Yi-Cheng Tian, Min Lee
Nuclear Technology | Volume 207 | Number 12 | December 2021 | Pages 1913-1933
Technical Note | doi.org/10.1080/00295450.2020.1843955
Articles are hosted by Taylor and Francis Online.
The security of nuclear power plants becomes an ever more important issue after the tragedy of the World Trade Center of New York City on September 11, 2000. Utilities around the world have significantly increased the resources used to enhance the security of nuclear power plants. In this study, a mathematical model based on Monte Carlo simulations is developed to calculate the probability of invaders being located in a building in the vital area, on a floor of the building, and in a region of the floor when invaders break into the vital area successfully.

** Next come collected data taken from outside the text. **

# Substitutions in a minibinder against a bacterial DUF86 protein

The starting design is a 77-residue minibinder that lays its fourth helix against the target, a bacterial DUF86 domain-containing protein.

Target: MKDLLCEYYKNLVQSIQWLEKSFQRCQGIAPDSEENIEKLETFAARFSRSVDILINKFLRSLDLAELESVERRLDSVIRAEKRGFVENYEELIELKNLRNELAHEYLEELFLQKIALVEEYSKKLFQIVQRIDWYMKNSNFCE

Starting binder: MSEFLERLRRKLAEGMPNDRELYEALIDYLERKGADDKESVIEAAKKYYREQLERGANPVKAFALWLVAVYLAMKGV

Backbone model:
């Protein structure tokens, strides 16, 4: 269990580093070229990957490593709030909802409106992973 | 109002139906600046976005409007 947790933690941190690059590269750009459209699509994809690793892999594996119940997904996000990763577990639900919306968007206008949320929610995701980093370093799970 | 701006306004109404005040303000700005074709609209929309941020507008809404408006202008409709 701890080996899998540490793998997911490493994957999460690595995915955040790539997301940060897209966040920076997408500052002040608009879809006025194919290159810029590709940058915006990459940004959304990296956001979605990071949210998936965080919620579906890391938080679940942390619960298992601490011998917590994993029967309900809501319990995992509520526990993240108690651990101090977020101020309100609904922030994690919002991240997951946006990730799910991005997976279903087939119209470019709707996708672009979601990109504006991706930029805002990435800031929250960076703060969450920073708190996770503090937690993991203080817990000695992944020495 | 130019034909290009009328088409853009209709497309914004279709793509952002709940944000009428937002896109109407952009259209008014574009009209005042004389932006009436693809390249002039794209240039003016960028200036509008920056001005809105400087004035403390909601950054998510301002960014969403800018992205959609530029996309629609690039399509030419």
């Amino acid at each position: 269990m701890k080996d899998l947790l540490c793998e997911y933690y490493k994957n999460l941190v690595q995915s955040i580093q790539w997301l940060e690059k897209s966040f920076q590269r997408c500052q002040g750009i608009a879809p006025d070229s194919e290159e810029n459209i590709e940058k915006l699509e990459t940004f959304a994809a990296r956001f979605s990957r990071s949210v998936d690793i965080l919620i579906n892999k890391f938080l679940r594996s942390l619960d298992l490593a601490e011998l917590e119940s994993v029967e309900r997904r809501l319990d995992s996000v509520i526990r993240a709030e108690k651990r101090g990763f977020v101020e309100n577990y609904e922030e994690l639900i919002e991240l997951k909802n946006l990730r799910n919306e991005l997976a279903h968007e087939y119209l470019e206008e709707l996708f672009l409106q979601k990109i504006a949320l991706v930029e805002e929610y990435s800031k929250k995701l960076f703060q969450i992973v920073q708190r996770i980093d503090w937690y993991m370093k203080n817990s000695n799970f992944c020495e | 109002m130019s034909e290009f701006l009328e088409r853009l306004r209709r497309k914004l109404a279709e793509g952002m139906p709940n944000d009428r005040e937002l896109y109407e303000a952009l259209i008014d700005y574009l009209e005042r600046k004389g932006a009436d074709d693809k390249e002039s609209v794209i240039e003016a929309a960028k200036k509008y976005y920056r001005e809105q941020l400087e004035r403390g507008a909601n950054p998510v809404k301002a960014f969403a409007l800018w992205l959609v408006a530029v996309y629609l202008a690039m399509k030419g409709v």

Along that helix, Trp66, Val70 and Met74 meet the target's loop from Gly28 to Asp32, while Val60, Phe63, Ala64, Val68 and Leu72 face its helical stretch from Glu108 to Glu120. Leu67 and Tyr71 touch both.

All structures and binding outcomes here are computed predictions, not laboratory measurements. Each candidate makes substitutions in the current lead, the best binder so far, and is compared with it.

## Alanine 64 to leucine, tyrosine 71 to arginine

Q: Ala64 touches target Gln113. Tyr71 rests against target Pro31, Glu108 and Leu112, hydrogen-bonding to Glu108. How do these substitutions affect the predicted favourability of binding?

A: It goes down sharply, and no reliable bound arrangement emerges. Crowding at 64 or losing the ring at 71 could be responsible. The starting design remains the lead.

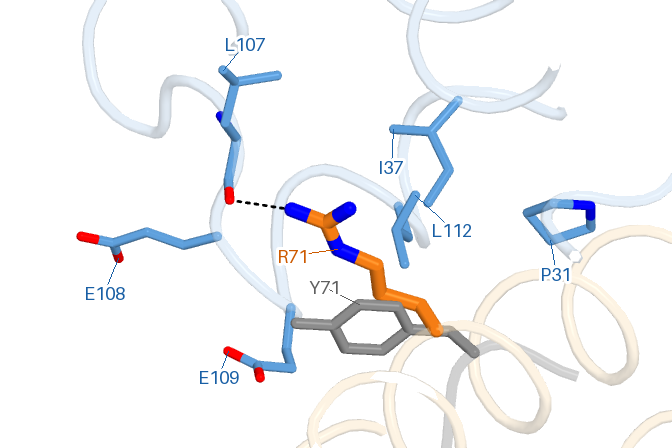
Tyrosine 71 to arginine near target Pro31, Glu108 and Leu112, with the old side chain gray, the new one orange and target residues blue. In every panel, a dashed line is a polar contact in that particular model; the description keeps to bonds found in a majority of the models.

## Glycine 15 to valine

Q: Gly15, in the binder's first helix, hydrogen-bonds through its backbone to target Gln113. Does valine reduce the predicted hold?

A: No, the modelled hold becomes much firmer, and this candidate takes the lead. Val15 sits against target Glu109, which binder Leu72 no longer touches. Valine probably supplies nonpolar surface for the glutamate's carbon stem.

In the model, it is assumed that invaders have no specific target to sabotage and they have no prior knowledge of the layout of the plant. Invaders are running around randomly in the vital area, and Monte Carlo simulations are used to trace their paths on a floor. The results can help the security of a nuclear power plant locate invaders in the vital area.
If it is assumed that the damage caused by the invaders is similar to the damage induced by a fire, the product of the probability of invaders being located in a region and the fire conditional core damage probability of the region ijk (CCDPF,ijk) from a fire hazard probabilistic safety assessment can be used to prioritize the importance of the region to the risk of terrorist sabotage and to allocate resources that enhance physical protection. The summation of the product for all the region is the conditional core damage probability of terrorist attack (CCDPS).
The surrogate plant used in the present study is a typical General Electric–designed Boiling Water Reactor-6 with Mark III containment. The vital area in this study has six entrances and three buildings: turbine, control, and auxiliary. Among the 196 regions considered in the analysis, the majority (between 85% and 92% for different entrances) have the Pijk of locating terrorist probability of less than 10−2. The top three average Pijk regions are located in the turbine building. The eight regions with CCDPF,ijk equal to 1.0 of the plant contribute 86.8% of the total average CCDPS. Region AUX56, which is the corridor on the third floor of the auxiliary building, contributes 33.9% of the risk of core damage. Region AUX14, which is the corridor on the first floor of the auxiliary building, contributes 17.1% of this risk.